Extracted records
/---
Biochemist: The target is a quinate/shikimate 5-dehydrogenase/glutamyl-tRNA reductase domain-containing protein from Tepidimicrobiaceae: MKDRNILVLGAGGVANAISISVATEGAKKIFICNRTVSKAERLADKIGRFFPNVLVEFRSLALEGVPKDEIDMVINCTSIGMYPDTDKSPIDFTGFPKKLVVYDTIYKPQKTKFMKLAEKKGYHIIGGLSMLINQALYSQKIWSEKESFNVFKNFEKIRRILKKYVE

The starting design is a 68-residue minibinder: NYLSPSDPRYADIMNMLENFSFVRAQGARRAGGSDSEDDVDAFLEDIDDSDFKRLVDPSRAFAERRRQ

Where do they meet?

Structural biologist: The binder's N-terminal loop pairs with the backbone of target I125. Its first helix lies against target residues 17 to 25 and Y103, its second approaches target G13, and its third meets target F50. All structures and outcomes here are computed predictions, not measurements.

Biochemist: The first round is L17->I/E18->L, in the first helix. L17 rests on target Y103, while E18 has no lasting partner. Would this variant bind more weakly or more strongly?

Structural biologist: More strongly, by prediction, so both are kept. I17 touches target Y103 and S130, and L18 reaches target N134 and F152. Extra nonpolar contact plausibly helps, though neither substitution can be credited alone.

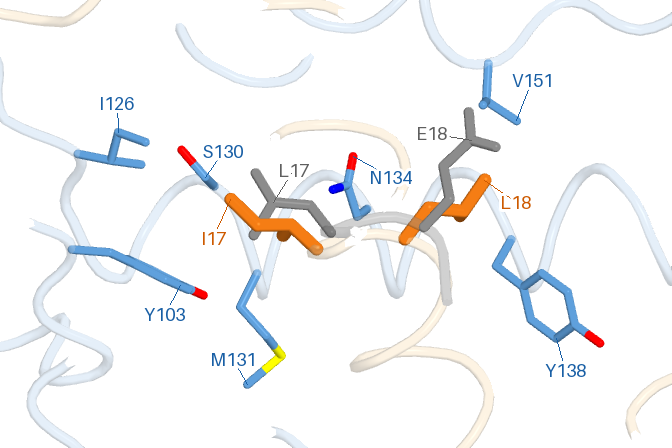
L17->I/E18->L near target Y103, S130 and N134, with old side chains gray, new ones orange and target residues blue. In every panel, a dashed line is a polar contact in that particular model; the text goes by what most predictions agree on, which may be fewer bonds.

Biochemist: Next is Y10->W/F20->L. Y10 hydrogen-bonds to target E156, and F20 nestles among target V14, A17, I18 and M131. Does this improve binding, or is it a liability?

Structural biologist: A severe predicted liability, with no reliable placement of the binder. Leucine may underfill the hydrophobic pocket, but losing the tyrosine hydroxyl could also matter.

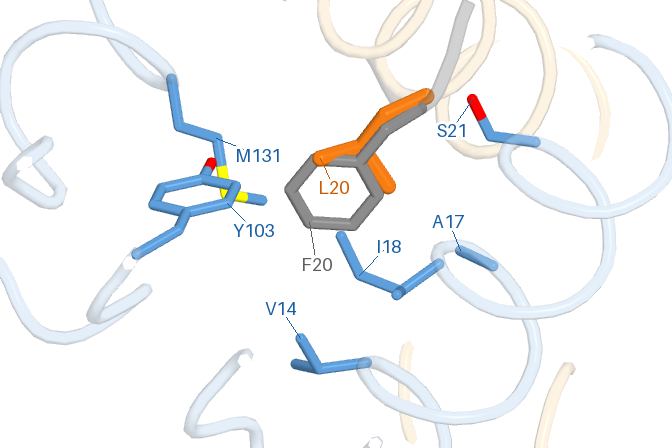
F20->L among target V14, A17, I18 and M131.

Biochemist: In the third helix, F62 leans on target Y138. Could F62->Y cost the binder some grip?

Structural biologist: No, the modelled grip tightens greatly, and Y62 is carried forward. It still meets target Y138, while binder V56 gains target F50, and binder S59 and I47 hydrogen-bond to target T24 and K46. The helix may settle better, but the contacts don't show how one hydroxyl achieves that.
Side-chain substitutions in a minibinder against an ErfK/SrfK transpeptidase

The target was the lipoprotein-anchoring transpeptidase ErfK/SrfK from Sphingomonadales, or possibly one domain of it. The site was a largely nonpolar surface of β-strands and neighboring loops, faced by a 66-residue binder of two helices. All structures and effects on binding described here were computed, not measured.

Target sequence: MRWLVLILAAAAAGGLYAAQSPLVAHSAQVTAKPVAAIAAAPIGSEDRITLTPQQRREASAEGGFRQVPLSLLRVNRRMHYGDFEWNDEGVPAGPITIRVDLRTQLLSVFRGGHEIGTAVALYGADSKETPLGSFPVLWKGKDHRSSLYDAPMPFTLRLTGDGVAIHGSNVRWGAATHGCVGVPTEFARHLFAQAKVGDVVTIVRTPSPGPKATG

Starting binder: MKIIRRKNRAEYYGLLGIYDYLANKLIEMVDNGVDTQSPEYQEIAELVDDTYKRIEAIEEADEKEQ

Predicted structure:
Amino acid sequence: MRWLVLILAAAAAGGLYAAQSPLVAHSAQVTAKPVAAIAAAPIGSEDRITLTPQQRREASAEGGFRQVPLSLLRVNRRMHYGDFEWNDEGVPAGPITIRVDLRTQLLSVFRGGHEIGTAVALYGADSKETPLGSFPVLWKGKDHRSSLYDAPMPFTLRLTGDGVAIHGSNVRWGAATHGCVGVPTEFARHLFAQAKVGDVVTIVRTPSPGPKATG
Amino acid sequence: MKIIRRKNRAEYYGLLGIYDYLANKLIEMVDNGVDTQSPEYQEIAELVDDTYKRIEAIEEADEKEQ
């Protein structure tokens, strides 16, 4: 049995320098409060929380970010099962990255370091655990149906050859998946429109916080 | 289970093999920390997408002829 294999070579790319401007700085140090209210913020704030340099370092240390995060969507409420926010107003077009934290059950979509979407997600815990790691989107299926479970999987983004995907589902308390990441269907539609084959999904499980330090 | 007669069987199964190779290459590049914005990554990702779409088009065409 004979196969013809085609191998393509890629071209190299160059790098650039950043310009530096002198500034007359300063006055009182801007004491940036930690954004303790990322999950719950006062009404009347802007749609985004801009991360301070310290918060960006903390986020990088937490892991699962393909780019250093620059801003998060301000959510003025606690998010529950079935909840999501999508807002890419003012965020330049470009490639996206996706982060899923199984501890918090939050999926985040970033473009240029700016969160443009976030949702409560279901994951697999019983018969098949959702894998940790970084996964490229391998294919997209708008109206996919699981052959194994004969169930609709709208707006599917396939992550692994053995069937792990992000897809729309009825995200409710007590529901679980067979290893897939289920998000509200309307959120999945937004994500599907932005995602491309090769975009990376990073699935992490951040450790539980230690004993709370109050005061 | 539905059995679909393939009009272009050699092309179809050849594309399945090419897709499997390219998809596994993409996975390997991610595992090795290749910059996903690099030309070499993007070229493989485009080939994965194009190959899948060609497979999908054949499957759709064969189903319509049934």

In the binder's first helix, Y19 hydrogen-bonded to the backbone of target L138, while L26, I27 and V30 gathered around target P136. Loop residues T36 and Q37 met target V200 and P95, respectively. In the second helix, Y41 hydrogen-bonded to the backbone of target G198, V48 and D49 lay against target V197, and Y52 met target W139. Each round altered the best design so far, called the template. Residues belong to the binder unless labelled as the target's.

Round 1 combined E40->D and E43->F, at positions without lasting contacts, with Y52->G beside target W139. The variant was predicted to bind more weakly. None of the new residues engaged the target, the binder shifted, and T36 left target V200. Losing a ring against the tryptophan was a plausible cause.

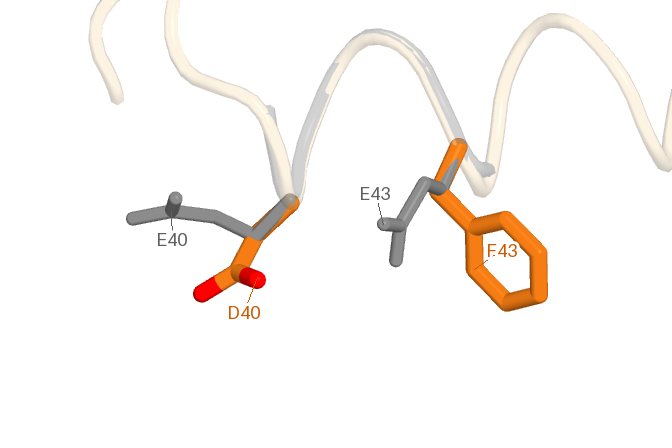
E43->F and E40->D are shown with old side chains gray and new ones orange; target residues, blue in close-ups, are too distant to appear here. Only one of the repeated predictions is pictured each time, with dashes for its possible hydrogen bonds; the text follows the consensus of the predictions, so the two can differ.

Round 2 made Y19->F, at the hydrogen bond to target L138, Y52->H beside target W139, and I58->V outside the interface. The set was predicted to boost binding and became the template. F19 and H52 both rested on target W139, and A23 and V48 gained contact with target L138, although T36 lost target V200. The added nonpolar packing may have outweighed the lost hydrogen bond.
\---
/---
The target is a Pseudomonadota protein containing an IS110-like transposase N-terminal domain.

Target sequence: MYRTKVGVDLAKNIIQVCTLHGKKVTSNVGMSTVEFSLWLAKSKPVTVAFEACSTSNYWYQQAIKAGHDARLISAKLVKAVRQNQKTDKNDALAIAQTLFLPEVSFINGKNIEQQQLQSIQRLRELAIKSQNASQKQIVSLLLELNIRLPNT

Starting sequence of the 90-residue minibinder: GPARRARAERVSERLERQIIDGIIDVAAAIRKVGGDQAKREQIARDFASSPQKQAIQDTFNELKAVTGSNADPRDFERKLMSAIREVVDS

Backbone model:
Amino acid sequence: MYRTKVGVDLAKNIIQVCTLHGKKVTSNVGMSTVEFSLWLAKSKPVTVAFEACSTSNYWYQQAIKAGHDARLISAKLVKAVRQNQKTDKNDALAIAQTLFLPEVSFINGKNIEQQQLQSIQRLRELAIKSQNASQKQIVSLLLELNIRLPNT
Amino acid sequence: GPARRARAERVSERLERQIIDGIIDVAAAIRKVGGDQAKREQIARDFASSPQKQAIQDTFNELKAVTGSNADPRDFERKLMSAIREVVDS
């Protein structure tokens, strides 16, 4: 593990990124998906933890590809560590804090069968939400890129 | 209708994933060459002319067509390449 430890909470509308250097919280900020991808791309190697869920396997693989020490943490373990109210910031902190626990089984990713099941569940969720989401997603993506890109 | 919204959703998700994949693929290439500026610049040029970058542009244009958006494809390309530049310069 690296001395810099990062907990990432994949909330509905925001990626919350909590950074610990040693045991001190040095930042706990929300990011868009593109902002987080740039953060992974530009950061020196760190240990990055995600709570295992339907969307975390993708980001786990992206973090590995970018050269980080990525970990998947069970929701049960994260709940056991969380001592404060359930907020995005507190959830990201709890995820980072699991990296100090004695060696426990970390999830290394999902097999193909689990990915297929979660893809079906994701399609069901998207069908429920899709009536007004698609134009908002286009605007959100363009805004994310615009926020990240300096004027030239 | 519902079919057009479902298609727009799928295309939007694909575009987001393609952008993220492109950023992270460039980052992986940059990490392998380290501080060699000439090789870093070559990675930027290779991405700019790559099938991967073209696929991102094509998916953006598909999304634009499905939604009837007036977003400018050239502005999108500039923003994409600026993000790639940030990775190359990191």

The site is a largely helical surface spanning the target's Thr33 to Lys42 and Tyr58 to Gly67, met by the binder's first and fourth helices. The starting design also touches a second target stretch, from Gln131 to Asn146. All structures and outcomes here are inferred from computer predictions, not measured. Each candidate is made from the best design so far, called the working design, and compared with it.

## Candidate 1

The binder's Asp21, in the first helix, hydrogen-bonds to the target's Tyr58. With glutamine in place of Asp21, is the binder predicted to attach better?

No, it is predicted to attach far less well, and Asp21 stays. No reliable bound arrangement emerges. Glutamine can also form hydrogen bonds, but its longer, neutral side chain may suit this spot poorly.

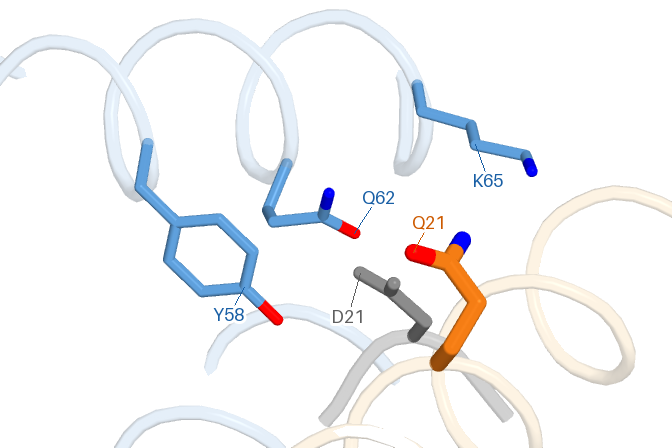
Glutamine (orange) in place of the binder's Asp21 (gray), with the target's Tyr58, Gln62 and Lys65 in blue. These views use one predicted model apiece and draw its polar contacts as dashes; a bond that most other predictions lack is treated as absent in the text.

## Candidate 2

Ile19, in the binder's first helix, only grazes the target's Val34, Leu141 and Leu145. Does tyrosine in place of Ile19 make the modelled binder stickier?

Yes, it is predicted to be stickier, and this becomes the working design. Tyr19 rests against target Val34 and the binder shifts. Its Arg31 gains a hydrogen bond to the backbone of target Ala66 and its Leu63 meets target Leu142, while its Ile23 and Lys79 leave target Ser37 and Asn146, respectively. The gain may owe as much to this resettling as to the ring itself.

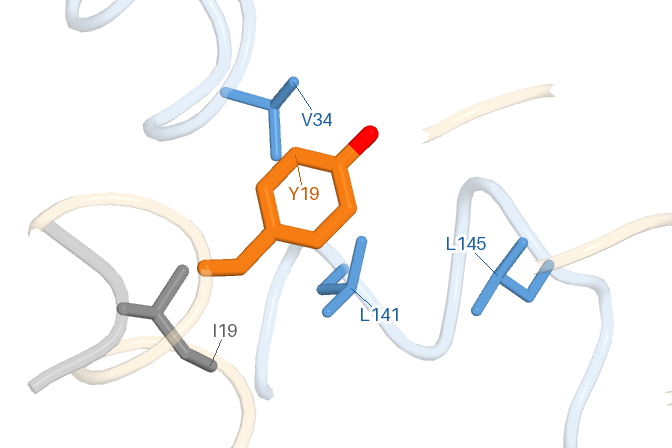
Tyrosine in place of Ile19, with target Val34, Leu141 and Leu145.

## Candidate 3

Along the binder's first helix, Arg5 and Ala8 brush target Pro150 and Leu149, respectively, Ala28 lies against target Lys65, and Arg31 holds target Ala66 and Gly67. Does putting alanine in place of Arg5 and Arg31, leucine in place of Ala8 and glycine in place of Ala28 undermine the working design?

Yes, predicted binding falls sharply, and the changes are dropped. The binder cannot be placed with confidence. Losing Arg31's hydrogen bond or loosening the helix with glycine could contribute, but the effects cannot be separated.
\---
/---
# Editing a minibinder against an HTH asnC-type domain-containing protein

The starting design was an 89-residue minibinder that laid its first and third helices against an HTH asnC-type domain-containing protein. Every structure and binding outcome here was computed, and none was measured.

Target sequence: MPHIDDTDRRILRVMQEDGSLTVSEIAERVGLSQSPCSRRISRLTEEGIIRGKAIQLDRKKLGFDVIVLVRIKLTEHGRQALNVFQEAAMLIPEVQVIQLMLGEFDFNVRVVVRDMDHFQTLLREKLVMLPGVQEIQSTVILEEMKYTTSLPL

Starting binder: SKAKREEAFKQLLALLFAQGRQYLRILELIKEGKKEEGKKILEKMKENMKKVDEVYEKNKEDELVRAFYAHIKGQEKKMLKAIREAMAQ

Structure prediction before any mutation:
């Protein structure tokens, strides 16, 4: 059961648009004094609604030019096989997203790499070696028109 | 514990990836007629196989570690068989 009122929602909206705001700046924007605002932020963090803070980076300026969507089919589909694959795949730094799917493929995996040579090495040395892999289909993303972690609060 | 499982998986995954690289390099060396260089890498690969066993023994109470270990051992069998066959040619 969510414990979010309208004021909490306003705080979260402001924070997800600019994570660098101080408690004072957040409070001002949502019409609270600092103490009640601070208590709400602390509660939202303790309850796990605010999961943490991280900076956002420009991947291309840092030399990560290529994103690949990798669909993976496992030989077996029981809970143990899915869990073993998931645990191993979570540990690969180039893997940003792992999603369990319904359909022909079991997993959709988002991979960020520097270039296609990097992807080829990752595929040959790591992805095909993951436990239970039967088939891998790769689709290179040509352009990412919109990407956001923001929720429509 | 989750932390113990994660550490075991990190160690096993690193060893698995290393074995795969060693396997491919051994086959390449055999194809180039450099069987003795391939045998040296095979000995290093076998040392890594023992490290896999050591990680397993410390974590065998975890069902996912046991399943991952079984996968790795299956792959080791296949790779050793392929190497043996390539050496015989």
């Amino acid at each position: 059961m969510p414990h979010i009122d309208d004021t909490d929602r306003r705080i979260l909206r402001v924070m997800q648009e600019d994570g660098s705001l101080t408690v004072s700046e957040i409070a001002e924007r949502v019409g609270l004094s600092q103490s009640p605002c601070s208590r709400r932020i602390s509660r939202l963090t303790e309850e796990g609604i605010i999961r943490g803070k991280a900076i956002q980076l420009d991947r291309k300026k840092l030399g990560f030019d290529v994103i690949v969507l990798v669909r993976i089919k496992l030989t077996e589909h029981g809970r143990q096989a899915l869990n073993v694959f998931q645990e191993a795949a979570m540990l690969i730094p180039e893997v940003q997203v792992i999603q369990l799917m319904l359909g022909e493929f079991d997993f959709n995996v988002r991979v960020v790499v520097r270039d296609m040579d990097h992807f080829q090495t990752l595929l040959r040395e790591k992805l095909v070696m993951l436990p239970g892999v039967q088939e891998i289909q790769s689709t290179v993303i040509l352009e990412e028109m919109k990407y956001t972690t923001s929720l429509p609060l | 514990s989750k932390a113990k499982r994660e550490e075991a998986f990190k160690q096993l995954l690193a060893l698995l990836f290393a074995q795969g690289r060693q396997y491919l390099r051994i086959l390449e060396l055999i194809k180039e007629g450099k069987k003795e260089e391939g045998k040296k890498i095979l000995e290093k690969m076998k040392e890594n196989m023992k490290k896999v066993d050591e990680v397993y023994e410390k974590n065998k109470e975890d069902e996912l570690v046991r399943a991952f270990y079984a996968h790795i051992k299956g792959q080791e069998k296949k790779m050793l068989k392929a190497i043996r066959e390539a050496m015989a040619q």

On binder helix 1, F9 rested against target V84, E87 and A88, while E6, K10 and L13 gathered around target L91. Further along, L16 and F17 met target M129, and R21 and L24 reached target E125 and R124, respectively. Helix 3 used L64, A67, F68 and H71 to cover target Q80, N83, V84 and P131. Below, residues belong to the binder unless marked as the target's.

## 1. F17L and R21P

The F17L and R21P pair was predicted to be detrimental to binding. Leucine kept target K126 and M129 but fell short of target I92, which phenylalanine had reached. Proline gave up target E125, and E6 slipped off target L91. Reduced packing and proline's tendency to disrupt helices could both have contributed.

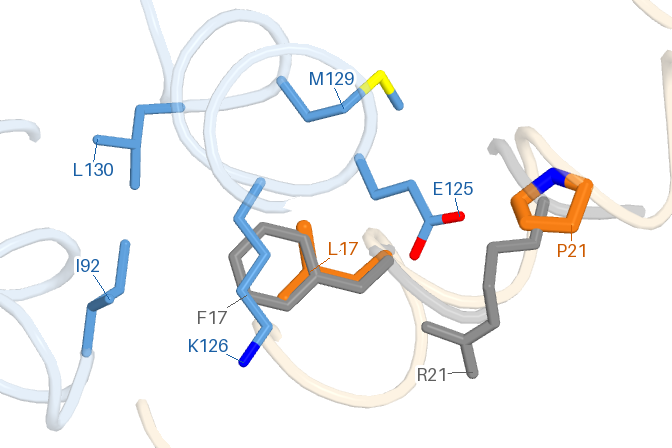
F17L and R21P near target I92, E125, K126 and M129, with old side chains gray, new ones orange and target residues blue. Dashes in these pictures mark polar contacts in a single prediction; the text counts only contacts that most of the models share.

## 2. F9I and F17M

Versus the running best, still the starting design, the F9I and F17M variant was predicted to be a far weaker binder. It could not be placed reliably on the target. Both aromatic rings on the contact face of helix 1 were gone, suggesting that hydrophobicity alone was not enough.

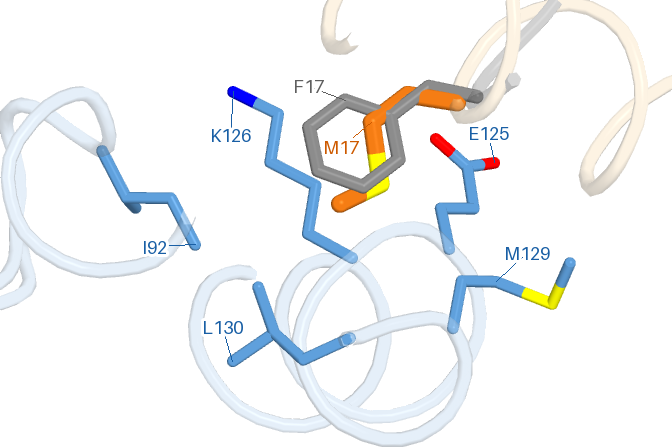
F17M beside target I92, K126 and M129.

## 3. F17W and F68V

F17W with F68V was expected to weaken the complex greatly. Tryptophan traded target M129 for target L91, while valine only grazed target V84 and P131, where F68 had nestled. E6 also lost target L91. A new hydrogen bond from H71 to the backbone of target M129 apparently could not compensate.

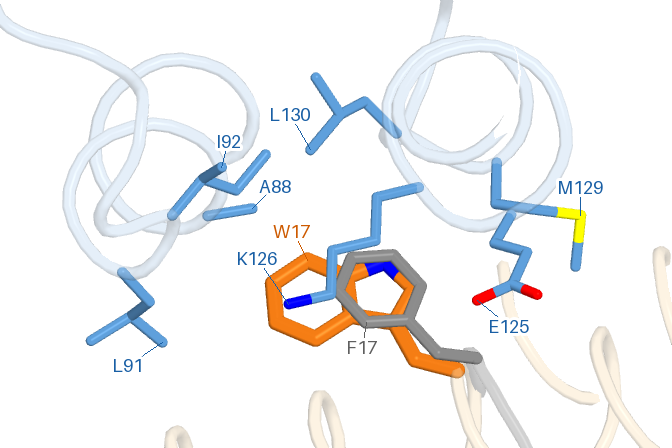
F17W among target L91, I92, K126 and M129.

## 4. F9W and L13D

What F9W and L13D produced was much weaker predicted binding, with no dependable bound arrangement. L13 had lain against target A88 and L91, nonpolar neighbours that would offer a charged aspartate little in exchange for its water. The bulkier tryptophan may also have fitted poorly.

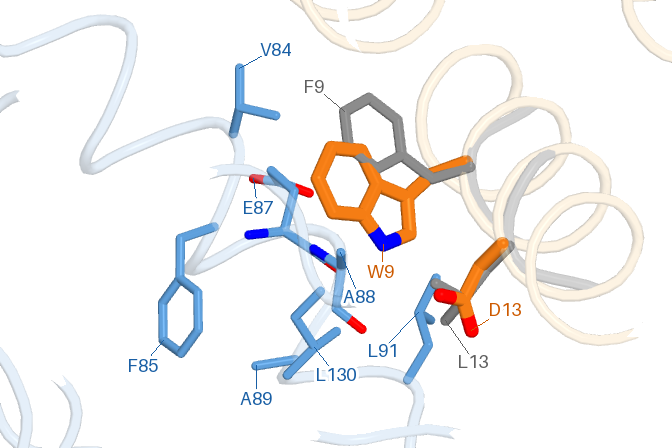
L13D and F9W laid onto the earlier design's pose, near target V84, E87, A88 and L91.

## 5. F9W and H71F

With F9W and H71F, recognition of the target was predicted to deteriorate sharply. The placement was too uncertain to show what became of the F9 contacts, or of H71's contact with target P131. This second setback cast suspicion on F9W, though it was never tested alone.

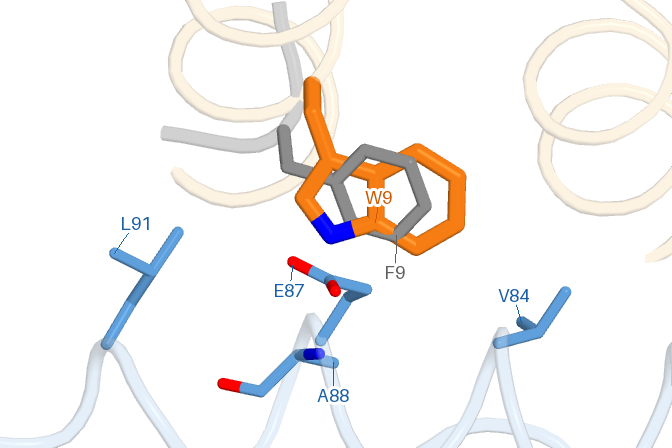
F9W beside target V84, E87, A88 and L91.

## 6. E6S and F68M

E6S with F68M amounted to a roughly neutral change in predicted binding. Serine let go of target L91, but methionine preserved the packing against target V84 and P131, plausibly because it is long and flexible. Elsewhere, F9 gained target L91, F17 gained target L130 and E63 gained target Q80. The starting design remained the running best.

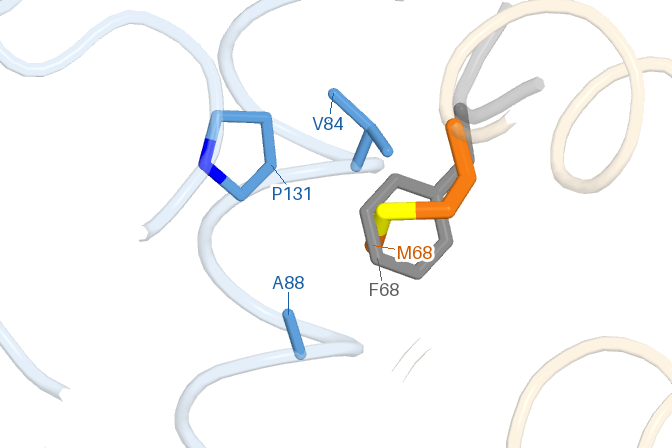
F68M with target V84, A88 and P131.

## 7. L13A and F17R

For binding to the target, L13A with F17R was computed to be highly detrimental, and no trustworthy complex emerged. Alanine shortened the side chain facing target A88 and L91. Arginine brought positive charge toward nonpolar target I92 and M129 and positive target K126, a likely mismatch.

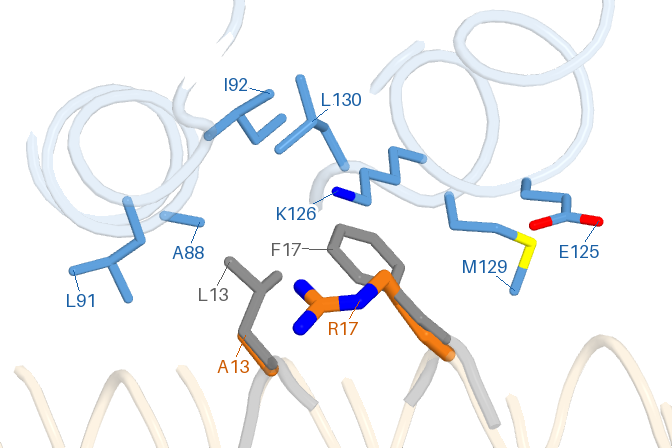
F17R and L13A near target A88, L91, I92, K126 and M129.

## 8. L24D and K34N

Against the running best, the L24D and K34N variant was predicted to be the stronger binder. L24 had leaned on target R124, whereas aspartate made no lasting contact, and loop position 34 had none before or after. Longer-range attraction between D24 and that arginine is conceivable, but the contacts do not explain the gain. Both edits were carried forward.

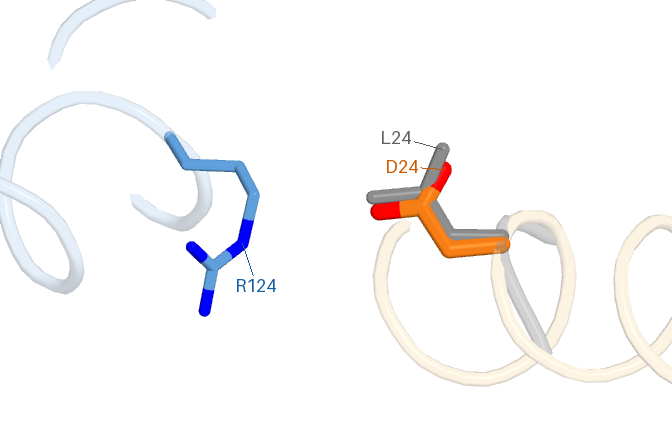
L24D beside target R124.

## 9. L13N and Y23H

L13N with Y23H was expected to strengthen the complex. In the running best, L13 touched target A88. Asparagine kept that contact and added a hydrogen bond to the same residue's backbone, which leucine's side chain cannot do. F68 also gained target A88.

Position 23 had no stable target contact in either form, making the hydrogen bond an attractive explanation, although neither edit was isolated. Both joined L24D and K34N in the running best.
\---
Problem statement: Pull out all lines from the entries above that include the word "asnC".

Task result:
# Editing a minibinder against an HTH asnC-type domain-containing protein
The starting design was an 89-residue minibinder that laid its first and third helices against an HTH asnC-type domain-containing protein. Every structure and binding outcome here was computed, and none was measured.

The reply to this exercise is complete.